### Exercise prompt:
Retype, without any change, the first line of the records and every line after it through the one containing "A model of the".

### Supplied information:
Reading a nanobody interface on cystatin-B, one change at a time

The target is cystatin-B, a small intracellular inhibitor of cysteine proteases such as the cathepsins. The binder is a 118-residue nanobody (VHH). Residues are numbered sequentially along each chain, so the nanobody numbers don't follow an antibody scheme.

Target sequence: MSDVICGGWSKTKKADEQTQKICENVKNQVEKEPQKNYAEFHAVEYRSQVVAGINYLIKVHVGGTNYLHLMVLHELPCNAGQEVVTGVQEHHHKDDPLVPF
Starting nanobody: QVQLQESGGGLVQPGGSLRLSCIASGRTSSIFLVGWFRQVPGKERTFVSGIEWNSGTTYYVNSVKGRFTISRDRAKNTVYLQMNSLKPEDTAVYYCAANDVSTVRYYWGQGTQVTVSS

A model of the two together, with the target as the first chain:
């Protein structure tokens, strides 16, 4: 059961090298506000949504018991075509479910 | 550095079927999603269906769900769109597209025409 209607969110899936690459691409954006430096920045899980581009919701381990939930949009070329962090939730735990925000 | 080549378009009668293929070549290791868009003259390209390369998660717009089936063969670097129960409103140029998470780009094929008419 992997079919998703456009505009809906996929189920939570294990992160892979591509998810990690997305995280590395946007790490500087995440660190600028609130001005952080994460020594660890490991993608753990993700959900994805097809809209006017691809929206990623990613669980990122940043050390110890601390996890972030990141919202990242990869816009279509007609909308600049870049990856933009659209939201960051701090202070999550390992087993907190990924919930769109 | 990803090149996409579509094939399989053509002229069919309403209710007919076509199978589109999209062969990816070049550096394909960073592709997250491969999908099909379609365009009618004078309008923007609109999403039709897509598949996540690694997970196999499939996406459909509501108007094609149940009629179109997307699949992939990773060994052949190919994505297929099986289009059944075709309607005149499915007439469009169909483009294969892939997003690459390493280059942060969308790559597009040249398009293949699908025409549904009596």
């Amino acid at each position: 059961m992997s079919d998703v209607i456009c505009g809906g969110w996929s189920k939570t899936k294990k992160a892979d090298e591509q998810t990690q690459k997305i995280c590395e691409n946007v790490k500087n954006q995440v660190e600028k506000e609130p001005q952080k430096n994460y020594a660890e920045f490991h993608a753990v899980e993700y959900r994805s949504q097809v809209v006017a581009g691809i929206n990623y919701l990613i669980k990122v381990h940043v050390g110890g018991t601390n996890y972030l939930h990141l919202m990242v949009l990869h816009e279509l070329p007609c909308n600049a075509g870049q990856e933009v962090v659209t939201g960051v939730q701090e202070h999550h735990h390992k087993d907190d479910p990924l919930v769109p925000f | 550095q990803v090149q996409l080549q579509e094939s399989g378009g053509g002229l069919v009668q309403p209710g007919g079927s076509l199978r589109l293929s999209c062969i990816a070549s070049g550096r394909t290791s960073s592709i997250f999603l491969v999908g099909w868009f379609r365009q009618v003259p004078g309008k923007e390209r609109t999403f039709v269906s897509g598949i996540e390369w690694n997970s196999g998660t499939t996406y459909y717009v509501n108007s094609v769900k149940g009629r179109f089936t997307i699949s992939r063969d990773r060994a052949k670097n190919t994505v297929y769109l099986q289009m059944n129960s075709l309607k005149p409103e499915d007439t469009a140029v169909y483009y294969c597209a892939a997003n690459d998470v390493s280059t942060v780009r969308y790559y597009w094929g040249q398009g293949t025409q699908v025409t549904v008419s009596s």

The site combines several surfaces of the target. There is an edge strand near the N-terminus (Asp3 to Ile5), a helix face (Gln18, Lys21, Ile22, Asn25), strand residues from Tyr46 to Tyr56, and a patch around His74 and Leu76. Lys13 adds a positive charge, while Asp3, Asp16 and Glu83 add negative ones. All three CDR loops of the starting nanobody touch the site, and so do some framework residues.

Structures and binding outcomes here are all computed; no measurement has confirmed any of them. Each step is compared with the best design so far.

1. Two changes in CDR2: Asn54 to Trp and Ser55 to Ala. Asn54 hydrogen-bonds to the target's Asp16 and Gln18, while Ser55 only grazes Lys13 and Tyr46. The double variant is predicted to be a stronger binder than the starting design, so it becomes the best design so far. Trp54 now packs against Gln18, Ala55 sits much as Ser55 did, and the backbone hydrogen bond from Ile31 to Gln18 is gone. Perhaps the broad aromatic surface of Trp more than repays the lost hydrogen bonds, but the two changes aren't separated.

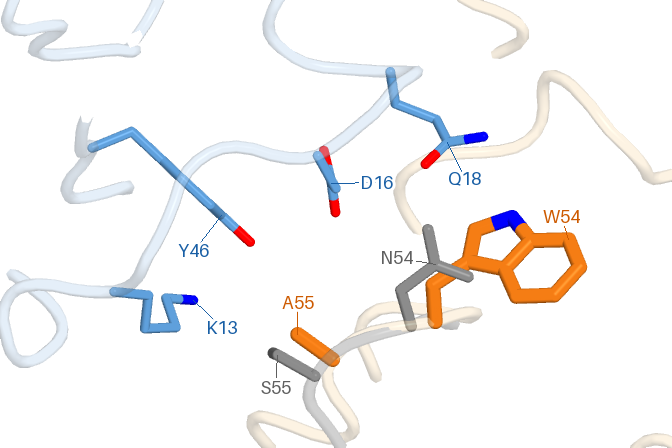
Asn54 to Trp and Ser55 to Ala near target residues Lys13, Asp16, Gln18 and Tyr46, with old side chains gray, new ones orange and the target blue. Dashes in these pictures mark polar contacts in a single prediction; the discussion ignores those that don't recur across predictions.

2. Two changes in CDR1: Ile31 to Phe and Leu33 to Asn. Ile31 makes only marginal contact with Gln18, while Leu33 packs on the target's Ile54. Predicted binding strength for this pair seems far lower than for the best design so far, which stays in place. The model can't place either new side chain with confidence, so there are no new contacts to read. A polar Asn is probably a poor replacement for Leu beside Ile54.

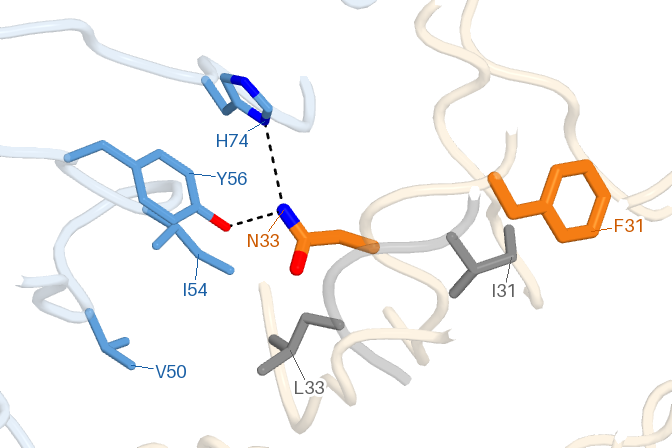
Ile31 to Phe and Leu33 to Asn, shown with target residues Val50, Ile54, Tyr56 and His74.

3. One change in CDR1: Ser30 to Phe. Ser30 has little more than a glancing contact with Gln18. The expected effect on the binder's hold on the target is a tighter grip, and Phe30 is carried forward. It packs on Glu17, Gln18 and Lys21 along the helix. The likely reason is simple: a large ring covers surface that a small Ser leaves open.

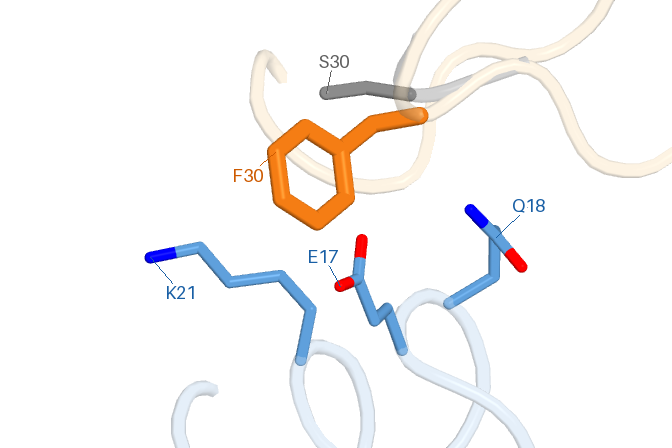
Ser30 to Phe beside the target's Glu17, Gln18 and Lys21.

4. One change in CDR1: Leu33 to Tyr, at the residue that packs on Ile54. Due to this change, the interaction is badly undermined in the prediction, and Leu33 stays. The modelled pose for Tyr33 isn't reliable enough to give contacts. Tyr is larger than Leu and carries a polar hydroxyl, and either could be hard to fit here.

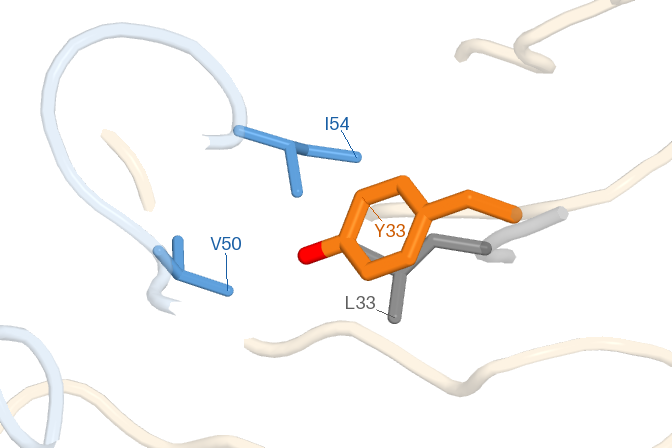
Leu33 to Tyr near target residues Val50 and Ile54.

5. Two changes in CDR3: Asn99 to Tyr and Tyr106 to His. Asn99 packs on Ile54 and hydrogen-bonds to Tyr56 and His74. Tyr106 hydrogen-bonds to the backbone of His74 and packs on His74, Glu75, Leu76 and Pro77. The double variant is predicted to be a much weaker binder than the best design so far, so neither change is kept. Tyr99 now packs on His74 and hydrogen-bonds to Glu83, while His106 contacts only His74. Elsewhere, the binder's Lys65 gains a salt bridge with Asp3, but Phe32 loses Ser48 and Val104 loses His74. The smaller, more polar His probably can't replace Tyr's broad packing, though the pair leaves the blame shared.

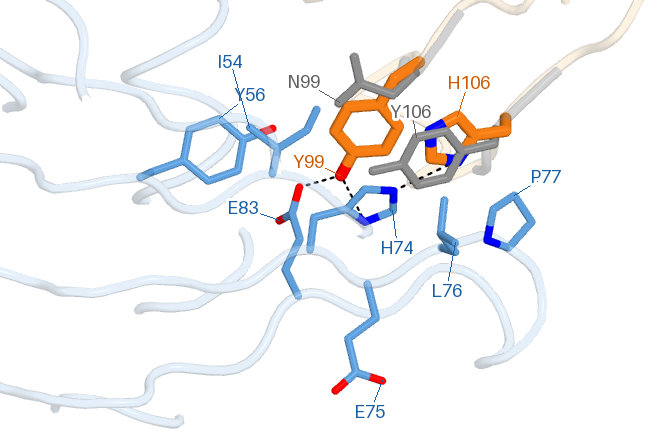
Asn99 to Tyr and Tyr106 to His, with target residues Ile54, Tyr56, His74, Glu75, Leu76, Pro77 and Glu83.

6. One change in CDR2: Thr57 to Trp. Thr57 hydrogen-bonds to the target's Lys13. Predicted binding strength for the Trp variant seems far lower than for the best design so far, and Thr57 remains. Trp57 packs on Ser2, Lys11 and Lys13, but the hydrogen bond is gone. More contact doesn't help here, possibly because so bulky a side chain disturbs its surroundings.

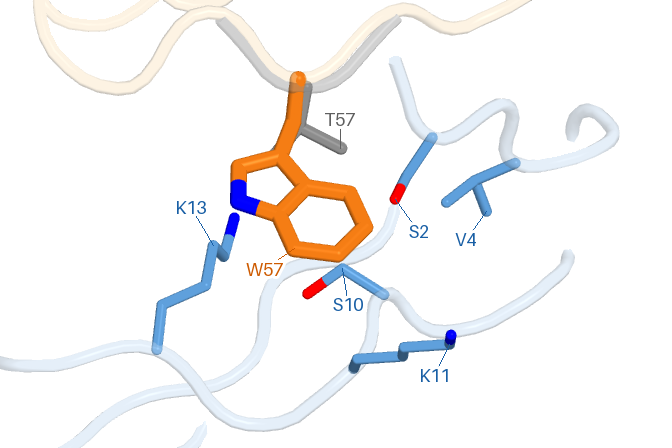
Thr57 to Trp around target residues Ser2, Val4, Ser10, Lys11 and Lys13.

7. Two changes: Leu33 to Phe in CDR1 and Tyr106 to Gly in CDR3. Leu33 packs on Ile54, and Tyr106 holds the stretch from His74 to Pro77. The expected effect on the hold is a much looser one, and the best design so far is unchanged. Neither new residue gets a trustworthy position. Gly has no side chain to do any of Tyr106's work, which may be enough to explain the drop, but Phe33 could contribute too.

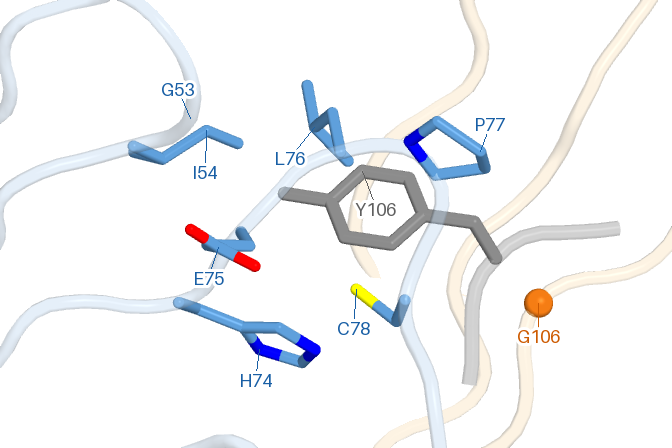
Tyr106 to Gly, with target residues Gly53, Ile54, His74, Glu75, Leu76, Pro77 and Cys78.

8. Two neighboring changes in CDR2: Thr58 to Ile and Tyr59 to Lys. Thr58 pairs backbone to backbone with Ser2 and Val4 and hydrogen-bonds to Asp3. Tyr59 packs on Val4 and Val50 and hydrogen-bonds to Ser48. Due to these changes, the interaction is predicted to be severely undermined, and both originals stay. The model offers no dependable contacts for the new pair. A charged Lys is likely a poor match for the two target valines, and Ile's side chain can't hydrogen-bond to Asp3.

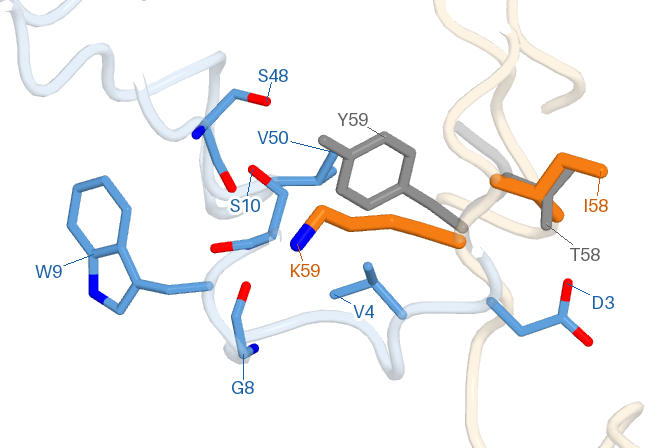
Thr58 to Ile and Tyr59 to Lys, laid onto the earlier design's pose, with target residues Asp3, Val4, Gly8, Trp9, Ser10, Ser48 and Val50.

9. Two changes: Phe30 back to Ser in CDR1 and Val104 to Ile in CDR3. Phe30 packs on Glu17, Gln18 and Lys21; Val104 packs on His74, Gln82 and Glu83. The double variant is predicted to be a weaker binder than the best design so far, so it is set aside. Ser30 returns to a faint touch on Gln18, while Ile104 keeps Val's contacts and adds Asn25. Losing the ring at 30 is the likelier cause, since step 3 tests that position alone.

### Your solution:
Reading a nanobody interface on cystatin-B, one change at a time

The target is cystatin-B, a small intracellular inhibitor of cysteine proteases such as the cathepsins. The binder is a 118-residue nanobody (VHH). Residues are numbered sequentially along each chain, so the nanobody numbers don't follow an antibody scheme.

Target sequence: MSDVICGGWSKTKKADEQTQKICENVKNQVEKEPQKNYAEFHAVEYRSQVVAGINYLIKVHVGGTNYLHLMVLHELPCNAGQEVVTGVQEHHHKDDPLVPF
Starting nanobody: QVQLQESGGGLVQPGGSLRLSCIASGRTSSIFLVGWFRQVPGKERTFVSGIEWNSGTTYYVNSVKGRFTISRDRAKNTVYLQMNSLKPEDTAVYYCAANDVSTVRYYWGQGTQVTVSS

A model of the two together, with the target as the first chain:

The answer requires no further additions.